Portuguese soldier and politician

Vitor Manuel Rodrigues Alves (30 September 1935 Mafra, Portugal – 9 January 2011) was a Portuguese soldier and politician. Alves, a former Captain of the Movimento das Forças Armadas (MFA), is regarded as a leading figure in the Carnation Revolution, which transitioned Portugal from an authoritarian dictatorship to a democracy.

==Biography==
Born in Mafra, he was the son of Eduardo Manuel da Silva Alves and D. Maria Palmira Rodrigues.

He joined the Military School on 14 October 1954, and was a corporal by 1956, before attaining the rank of ensign in the infantry (1 November 1958).
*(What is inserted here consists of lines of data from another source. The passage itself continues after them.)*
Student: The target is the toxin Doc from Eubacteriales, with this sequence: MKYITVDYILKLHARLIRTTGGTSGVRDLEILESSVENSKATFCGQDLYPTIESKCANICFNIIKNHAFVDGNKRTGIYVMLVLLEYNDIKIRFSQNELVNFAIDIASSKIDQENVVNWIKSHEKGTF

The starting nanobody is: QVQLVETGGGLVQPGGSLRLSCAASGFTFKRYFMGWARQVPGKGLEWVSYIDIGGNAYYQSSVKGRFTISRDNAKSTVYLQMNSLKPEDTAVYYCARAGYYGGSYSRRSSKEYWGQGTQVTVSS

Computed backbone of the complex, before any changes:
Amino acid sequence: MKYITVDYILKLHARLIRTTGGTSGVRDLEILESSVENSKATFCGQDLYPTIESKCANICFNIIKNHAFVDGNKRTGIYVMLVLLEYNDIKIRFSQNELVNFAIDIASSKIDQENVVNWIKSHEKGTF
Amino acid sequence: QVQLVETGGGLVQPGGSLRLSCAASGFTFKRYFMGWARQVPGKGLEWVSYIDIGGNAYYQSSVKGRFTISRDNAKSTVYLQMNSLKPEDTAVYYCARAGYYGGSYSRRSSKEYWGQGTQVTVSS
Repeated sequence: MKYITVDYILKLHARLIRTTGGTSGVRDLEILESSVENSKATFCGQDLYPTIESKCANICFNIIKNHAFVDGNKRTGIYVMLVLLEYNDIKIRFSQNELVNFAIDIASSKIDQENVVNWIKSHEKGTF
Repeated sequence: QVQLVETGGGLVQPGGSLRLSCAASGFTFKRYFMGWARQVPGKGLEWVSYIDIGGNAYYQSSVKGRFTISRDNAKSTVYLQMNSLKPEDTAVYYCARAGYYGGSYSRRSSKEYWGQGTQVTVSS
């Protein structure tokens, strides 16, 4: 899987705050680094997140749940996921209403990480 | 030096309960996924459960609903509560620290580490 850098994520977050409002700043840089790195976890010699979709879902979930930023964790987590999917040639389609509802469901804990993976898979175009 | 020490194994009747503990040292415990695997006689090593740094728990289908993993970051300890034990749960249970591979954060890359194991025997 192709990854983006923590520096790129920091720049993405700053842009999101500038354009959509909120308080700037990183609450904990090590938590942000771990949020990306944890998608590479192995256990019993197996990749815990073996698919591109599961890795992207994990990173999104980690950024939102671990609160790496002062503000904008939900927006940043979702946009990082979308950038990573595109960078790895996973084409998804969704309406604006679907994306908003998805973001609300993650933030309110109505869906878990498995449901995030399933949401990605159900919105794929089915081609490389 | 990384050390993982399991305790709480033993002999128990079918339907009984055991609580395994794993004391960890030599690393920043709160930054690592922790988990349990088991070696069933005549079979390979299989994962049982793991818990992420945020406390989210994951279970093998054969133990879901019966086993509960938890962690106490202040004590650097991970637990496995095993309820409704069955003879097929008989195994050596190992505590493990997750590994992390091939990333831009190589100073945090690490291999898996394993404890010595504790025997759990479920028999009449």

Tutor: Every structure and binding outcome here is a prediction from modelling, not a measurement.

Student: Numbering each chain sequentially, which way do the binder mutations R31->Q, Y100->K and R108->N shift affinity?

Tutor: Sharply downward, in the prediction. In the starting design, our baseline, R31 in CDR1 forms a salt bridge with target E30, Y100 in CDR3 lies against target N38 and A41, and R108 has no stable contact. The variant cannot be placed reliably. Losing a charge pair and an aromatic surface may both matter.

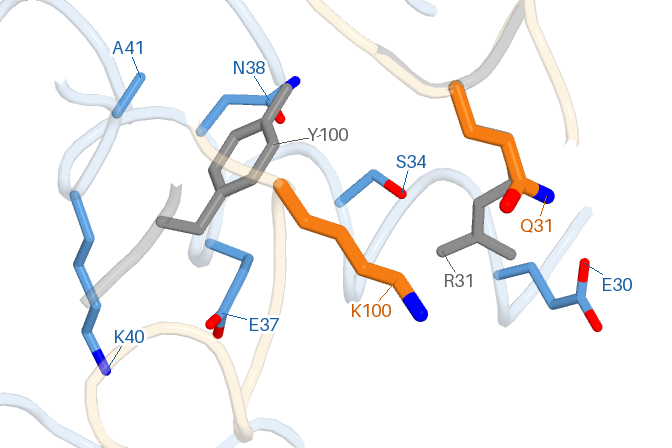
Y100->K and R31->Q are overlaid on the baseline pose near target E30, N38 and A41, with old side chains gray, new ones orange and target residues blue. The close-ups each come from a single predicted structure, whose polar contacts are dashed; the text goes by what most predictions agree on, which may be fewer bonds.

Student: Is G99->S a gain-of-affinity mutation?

He obtained his first military commission to Mozambique (1958–1963); where he was assigned to the 2nd Division Regional Military detachment in Mozambique, obtaining the position of Lieutenant by 1 December 1960.

He was married on 29 March 1962, in the provincial town of Lourenço Marques, to Maria Teresa Gomes Ferreira de Almeida Alves, daughter of Eugénio Ferreira de Almeida and Ermelinda Teixeira Gomes.

Alves continued a successful military assignment with his promotion to Captain (14 July 1963), before being reassigned to a military commission in Angola (1963–1966). Before being included in the military commission in Angola (1967–1970), he was decorated with the Medal of Military Merit, 3rd Class in 1969. He was also decorated with the Governor General's Prize in Angola (1969) and Silver Medal for distinct service (1970).

===Carnation Revolution===
He was a well-respected career soldier, he obtained the status of Major by 1 March 1972.

He became an active member of the group Direcção do Movimento dos Capitães of the MFA by 1973 and member of the political commission of the MFA by 8 March 1974. Alves helped to ensure that the uprising was not merely a military coup. At the time, his home was used by the conspirators for secret meetings, where he promoted the idea of including the generals in the National Salvation Junta, in order to give the revolution respectability. What followed was a full-scale civil revolution on the heels of a military coup.

During the Hot Summer (Verão Quente) period, Alves twice served as a government minister (defence and education) and once without portfolio, as a spokesman for the MFA. One of his projects during this period was a series of laws to help liberalize media activity, which were implemented until 1999.

===Later life===
In 1982, Alves was appointed as an advisor to Portuguese President Ramalho Eanes. Alves later reached the rank of Colonel before transitioning into the army reserves in 1991, then retiring in 2001.

Alves died from cancer at the Hospital Militar in Lisbon, Portugal, on 9 January 2011, at the age of 75. He had been hospitalized for a period of time. His colleague, Otelo de Carvalho remembered Alves as "...an extremely important figure. He was always very moderate, always insisting that we should be realistic. And his arguments convinced us. He was a diplomat, and a gentleman to boot."